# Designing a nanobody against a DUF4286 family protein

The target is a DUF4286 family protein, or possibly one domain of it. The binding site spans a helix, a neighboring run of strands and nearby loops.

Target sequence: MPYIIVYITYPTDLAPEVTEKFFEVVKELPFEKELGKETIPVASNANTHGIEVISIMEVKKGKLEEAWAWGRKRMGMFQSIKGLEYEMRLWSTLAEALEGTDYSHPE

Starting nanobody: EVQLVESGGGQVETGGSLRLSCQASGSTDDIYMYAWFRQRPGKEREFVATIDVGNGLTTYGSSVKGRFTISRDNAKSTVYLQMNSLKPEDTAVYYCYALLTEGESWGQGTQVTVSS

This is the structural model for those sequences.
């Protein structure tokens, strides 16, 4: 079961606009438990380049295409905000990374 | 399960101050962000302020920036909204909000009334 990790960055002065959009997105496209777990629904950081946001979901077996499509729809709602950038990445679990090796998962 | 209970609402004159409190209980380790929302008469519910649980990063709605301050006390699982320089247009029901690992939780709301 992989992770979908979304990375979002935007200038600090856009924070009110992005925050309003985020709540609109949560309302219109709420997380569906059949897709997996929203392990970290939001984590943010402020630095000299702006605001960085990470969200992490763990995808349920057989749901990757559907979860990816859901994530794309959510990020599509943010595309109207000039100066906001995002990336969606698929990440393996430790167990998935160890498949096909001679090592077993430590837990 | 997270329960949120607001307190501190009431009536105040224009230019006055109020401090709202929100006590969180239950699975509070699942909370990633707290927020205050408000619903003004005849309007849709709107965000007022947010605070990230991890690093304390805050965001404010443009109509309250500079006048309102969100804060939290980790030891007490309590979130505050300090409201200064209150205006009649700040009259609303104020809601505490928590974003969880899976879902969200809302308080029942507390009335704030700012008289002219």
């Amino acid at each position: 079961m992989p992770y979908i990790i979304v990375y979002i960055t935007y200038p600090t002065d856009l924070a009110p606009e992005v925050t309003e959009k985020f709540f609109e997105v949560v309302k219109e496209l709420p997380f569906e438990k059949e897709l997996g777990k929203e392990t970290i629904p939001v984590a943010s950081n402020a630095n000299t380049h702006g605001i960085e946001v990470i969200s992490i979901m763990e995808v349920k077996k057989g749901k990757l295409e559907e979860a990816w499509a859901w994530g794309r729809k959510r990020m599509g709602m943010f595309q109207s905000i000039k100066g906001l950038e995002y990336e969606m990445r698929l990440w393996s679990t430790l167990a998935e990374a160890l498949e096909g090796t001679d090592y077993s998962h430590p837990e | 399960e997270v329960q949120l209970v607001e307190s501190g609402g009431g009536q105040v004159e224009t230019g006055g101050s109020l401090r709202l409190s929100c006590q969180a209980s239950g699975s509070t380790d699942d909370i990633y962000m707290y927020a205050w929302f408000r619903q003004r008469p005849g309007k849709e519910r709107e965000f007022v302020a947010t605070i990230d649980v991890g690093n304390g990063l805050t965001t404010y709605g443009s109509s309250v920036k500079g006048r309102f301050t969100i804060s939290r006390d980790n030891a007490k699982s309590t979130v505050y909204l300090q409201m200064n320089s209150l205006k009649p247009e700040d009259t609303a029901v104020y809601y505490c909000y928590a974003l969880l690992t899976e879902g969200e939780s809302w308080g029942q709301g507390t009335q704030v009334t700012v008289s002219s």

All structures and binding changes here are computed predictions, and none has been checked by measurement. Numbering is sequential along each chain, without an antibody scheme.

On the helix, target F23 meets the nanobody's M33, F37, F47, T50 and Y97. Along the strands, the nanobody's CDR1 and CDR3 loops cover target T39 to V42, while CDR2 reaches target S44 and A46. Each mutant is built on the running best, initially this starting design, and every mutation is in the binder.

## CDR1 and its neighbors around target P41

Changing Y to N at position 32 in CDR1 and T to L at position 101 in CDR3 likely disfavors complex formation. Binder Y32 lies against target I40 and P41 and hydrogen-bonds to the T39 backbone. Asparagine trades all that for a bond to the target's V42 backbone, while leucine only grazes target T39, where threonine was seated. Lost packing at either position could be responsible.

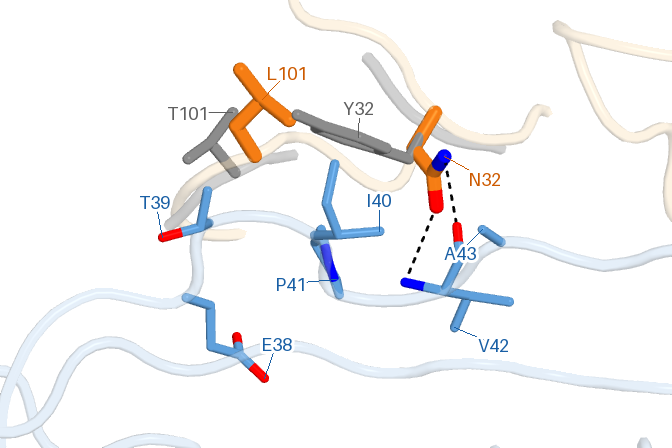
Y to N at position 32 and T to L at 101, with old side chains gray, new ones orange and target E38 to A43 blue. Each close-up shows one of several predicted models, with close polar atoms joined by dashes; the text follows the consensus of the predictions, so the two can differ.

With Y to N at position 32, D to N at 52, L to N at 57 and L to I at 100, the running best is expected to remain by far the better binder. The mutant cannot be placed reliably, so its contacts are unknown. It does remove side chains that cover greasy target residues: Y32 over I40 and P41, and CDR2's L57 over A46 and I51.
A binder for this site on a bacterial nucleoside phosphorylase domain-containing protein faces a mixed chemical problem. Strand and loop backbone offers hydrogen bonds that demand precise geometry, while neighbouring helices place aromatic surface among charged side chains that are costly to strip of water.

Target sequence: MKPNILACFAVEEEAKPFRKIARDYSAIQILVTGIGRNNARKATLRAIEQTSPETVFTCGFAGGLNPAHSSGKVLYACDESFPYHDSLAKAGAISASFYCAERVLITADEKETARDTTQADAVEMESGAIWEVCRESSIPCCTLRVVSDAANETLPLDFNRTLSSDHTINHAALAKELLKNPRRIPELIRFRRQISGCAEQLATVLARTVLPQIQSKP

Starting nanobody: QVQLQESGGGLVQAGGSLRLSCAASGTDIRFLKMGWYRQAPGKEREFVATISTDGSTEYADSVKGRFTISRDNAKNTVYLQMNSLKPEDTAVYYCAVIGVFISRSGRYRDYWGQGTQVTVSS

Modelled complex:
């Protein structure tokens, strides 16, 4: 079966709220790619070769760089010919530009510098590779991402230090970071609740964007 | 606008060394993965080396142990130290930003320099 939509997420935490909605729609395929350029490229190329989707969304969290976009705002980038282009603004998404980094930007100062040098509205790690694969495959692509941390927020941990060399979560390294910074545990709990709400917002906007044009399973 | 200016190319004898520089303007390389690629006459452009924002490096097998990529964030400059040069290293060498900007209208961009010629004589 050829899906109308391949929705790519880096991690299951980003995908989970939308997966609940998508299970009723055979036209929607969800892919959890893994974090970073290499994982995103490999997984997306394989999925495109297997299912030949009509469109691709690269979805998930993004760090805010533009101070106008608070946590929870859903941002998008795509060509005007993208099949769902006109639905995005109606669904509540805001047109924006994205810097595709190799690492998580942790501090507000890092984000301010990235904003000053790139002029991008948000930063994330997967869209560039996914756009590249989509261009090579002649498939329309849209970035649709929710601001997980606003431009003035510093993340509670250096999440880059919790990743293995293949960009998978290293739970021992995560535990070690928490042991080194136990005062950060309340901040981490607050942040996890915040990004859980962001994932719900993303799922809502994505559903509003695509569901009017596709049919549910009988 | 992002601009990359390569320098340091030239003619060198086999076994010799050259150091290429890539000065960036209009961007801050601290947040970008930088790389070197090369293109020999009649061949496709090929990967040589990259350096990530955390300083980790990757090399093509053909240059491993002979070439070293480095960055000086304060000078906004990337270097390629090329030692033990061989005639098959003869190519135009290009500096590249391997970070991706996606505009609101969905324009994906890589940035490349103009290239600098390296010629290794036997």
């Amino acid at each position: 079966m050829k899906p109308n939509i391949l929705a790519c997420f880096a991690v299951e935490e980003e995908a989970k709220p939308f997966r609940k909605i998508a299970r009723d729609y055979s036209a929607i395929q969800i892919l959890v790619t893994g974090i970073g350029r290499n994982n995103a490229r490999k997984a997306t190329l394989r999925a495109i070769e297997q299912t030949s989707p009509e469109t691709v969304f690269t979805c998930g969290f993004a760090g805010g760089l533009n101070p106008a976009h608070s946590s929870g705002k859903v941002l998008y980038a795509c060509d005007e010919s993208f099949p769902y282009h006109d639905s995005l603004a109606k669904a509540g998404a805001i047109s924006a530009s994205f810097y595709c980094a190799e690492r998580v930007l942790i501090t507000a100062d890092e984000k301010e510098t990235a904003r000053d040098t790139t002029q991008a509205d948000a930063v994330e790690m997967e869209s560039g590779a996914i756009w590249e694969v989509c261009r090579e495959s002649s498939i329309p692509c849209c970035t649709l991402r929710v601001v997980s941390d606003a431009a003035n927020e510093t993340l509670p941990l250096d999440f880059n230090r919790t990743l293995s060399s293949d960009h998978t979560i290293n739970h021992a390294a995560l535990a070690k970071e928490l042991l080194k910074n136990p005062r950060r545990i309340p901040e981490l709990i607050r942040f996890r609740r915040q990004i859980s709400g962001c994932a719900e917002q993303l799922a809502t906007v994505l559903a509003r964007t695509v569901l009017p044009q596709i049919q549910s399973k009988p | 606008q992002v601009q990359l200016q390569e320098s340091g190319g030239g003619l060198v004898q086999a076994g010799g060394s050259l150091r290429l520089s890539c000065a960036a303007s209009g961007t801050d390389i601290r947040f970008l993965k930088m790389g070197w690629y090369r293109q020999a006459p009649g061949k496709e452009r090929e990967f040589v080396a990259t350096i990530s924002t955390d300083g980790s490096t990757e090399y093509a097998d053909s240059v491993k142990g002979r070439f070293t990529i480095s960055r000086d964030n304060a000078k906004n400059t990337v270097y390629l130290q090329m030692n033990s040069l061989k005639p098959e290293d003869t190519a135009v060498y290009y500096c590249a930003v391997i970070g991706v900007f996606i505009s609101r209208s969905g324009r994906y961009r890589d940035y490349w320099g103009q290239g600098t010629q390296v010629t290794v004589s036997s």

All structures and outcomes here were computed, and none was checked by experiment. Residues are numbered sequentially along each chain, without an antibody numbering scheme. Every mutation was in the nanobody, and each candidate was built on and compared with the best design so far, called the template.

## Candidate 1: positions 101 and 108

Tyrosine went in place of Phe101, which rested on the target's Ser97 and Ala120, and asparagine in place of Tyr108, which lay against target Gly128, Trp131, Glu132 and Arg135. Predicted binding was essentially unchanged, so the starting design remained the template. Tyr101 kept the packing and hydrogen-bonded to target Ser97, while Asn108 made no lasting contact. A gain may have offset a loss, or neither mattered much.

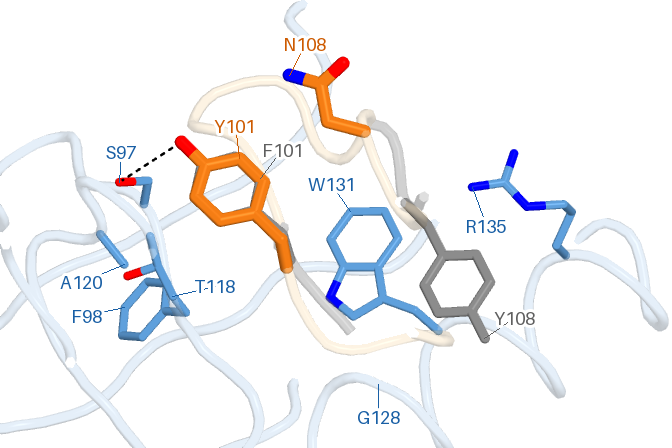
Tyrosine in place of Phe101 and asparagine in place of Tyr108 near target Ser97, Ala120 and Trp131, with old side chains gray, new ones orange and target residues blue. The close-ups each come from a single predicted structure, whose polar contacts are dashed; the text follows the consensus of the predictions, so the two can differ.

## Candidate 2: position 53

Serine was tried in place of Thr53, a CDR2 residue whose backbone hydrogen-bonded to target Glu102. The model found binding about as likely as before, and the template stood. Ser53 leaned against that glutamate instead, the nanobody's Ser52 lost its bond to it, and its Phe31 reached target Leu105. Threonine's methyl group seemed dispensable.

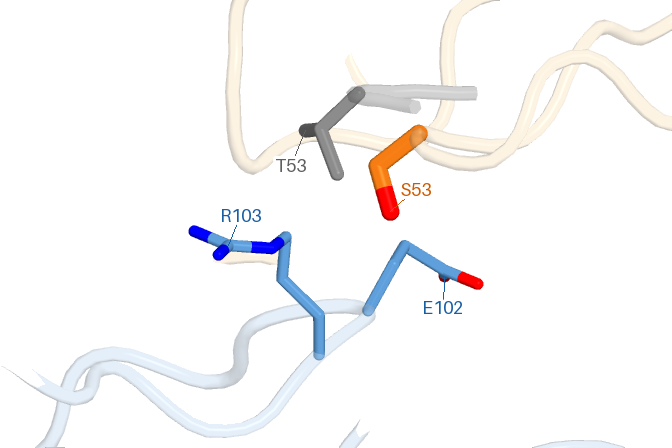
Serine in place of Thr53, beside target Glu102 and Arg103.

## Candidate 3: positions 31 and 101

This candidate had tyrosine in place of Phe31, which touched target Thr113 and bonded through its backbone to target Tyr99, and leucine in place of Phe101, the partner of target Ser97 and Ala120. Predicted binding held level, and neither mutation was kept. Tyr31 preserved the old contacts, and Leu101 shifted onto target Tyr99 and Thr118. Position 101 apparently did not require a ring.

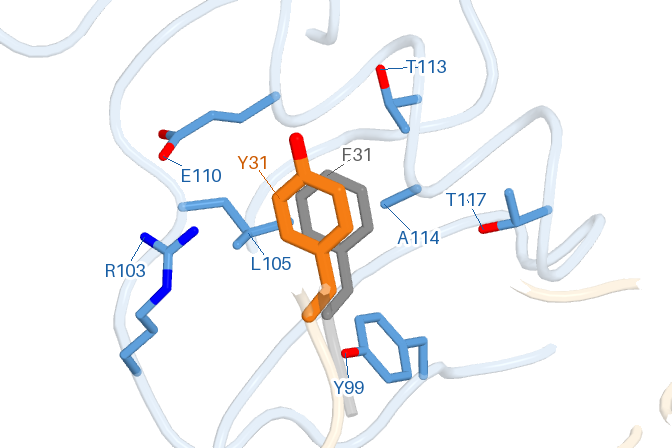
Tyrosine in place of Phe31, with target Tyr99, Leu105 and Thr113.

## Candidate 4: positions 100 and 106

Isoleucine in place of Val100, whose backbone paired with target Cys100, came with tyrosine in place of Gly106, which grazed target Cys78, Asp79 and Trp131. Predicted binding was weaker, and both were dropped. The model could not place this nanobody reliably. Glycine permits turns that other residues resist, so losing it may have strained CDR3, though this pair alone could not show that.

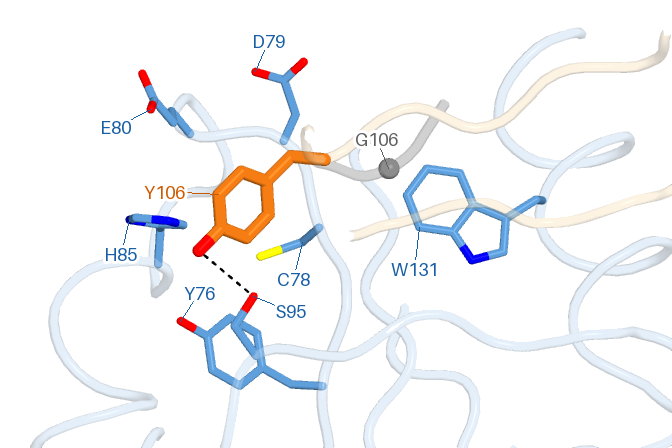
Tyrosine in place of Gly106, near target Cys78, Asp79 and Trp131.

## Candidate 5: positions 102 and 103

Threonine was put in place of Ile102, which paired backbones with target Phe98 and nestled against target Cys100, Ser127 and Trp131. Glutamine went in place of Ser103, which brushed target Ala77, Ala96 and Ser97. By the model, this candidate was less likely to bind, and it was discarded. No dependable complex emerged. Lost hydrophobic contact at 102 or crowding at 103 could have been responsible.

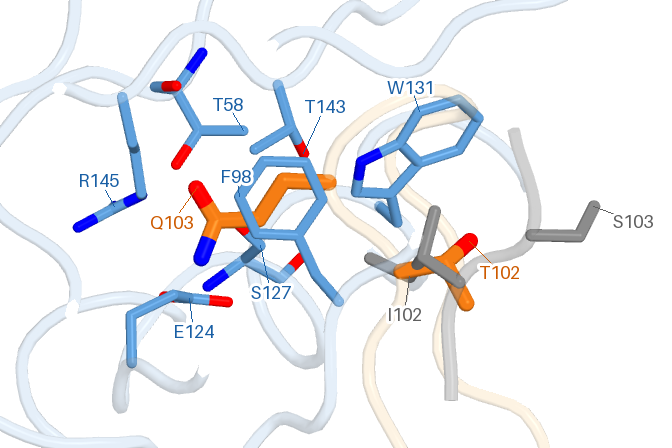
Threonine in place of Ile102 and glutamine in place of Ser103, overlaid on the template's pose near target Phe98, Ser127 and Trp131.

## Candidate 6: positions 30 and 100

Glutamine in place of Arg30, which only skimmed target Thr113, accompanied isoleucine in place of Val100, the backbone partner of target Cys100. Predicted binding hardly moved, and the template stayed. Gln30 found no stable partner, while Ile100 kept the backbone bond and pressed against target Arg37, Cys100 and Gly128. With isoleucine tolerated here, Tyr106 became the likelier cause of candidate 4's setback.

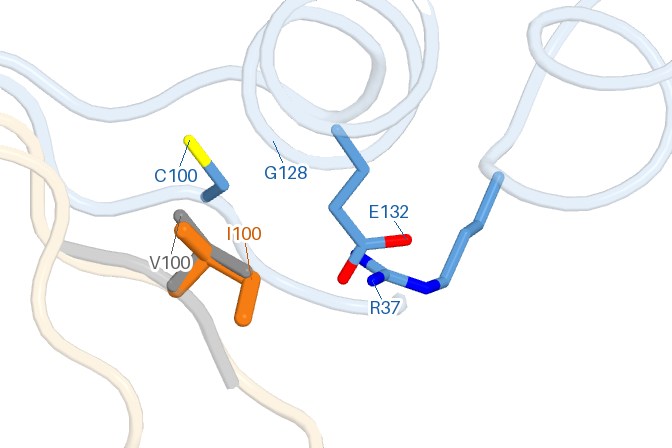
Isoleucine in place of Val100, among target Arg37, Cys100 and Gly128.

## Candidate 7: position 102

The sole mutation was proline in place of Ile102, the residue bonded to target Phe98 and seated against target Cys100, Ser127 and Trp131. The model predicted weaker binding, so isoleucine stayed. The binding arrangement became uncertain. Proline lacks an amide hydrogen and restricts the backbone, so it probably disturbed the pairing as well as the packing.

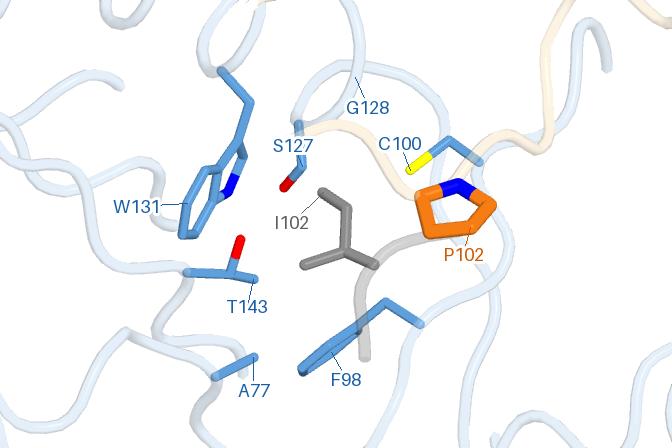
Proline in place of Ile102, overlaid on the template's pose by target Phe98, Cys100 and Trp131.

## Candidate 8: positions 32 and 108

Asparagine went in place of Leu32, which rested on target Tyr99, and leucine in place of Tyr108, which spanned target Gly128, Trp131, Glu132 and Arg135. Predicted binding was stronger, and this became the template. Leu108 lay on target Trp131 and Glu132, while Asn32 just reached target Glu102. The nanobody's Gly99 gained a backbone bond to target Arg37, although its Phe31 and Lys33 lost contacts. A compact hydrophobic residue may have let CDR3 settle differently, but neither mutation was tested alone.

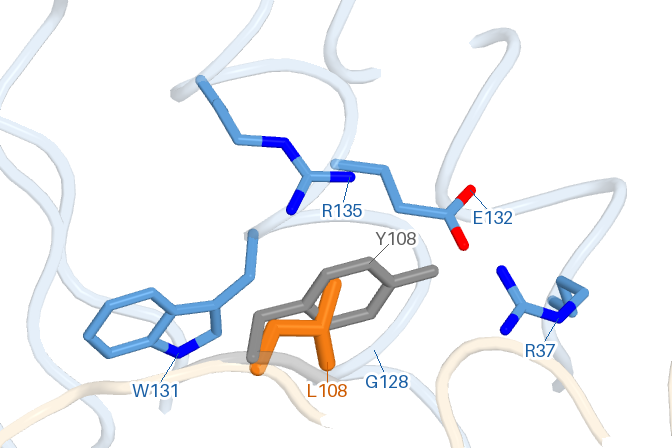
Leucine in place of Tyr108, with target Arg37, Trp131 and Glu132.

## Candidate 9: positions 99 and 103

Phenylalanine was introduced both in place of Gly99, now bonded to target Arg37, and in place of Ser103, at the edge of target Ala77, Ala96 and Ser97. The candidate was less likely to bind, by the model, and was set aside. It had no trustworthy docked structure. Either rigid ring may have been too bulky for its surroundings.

----------

Nothing but the lines from the one with "## Candidate 6: positions 30 and 100" to the one with "## Candidate 8: positions 32 and 108" above, both included, should be transcribed, exactly and without pictures.

*Exercise output*
## Candidate 6: positions 30 and 100

Glutamine in place of Arg30, which only skimmed target Thr113, accompanied isoleucine in place of Val100, the backbone partner of target Cys100. Predicted binding hardly moved, and the template stayed. Gln30 found no stable partner, while Ile100 kept the backbone bond and pressed against target Arg37, Cys100 and Gly128. With isoleucine tolerated here, Tyr106 became the likelier cause of candidate 4's setback.

Isoleucine in place of Val100, among target Arg37, Cys100 and Gly128.

## Candidate 7: position 102

The sole mutation was proline in place of Ile102, the residue bonded to target Phe98 and seated against target Cys100, Ser127 and Trp131. The model predicted weaker binding, so isoleucine stayed. The binding arrangement became uncertain. Proline lacks an amide hydrogen and restricts the backbone, so it probably disturbed the pairing as well as the packing.

Proline in place of Ile102, overlaid on the template's pose by target Phe98, Cys100 and Trp131.

## Candidate 8: positions 32 and 108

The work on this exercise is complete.